**Task description:** Extract precisely the lines of the entries below, from the first line through the line containing "A tyrosine set".

▽

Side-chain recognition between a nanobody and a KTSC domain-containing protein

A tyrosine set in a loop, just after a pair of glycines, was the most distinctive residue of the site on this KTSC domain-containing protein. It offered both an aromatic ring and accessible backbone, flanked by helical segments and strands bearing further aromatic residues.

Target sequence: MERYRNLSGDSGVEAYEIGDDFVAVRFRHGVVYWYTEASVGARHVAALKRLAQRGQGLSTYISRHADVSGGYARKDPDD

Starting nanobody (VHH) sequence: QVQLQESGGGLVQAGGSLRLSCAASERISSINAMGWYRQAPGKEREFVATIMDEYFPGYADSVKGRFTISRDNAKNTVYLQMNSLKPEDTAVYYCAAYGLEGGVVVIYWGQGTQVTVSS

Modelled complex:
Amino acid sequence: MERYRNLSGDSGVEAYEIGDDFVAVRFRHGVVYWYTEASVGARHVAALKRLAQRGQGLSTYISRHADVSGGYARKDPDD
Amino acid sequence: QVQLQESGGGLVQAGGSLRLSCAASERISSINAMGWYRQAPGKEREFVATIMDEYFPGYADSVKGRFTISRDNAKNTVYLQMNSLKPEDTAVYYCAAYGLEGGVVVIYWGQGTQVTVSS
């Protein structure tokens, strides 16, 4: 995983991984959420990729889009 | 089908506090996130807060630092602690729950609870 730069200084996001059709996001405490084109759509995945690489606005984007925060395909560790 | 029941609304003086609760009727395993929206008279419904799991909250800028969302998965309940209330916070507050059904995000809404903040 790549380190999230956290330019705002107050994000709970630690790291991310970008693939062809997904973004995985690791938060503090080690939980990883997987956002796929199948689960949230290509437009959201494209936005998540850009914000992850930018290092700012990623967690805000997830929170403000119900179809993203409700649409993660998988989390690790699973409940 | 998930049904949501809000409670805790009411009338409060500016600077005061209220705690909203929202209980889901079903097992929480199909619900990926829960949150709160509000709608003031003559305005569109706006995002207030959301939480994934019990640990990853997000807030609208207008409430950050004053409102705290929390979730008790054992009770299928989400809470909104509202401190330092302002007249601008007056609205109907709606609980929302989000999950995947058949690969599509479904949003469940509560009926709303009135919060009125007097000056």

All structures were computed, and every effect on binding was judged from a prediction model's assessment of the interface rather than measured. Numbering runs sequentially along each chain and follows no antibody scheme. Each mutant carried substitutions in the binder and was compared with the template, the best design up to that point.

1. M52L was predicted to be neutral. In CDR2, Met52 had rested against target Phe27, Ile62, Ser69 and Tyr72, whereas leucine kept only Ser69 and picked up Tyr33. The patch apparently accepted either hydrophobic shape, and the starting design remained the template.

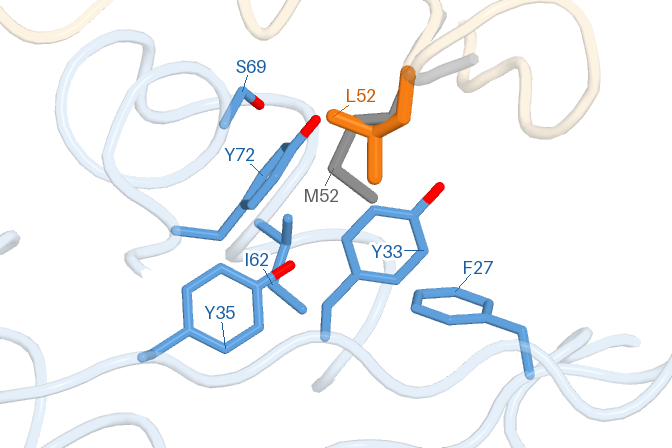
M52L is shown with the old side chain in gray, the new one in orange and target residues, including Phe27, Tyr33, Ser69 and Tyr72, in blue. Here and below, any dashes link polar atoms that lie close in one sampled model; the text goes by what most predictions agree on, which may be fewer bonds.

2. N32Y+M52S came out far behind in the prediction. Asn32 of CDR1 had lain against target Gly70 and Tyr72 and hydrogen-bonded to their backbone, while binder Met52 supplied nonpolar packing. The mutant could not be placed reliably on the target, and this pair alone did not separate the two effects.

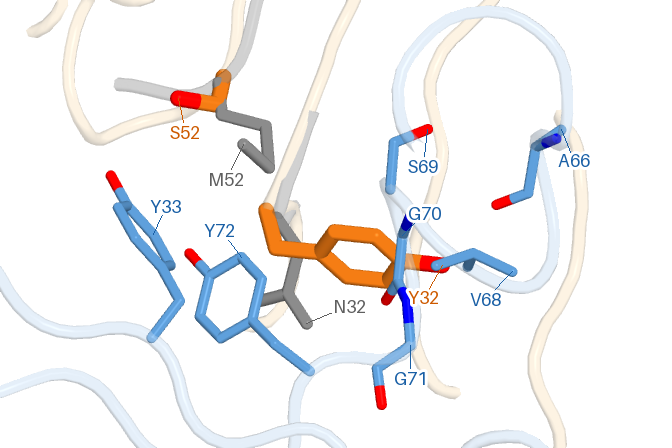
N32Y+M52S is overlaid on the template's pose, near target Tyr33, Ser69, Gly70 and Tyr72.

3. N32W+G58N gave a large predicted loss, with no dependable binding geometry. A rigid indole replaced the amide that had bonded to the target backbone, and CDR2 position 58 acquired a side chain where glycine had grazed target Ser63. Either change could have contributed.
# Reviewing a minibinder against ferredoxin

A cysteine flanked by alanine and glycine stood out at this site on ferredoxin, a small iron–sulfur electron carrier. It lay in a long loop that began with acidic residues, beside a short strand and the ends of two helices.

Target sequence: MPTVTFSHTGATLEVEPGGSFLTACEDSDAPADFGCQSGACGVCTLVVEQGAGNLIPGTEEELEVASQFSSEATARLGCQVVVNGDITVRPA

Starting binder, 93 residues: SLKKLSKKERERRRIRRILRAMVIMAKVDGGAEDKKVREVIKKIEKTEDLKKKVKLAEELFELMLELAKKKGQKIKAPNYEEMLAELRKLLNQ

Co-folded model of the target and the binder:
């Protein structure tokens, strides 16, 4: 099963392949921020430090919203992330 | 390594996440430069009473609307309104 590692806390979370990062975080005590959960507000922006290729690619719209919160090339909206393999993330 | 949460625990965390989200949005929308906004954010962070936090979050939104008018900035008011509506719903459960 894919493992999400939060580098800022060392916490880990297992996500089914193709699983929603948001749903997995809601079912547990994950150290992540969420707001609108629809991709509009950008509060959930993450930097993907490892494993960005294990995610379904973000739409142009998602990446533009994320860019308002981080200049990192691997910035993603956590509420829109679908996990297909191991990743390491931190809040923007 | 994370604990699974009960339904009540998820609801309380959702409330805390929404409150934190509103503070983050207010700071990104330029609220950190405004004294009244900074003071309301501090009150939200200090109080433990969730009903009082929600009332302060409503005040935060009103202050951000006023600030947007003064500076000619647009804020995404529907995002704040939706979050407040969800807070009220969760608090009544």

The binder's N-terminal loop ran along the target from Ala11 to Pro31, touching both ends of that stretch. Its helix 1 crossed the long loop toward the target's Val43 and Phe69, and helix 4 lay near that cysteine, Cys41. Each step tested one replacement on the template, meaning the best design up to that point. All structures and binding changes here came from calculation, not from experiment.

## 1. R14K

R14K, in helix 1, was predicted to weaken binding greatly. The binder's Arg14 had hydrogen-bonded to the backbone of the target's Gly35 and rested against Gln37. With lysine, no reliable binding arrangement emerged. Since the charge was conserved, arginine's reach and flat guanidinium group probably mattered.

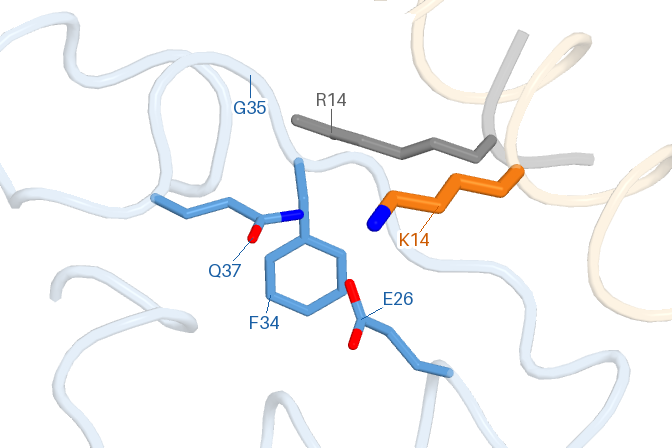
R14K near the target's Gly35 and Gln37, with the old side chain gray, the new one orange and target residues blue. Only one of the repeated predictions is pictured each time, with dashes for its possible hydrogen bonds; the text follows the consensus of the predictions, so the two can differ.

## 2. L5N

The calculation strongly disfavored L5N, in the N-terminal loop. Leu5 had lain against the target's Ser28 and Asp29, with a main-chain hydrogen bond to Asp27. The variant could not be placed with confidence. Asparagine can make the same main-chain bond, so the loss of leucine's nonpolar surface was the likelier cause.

△

**Reply:**
Side-chain recognition between a nanobody and a KTSC domain-containing protein

A tyrosine set in a loop, just after a pair of glycines, was the most distinctive residue of the site on this KTSC domain-containing protein. It offered both an aromatic ring and accessible backbone, flanked by helical segments and strands bearing further aromatic residues.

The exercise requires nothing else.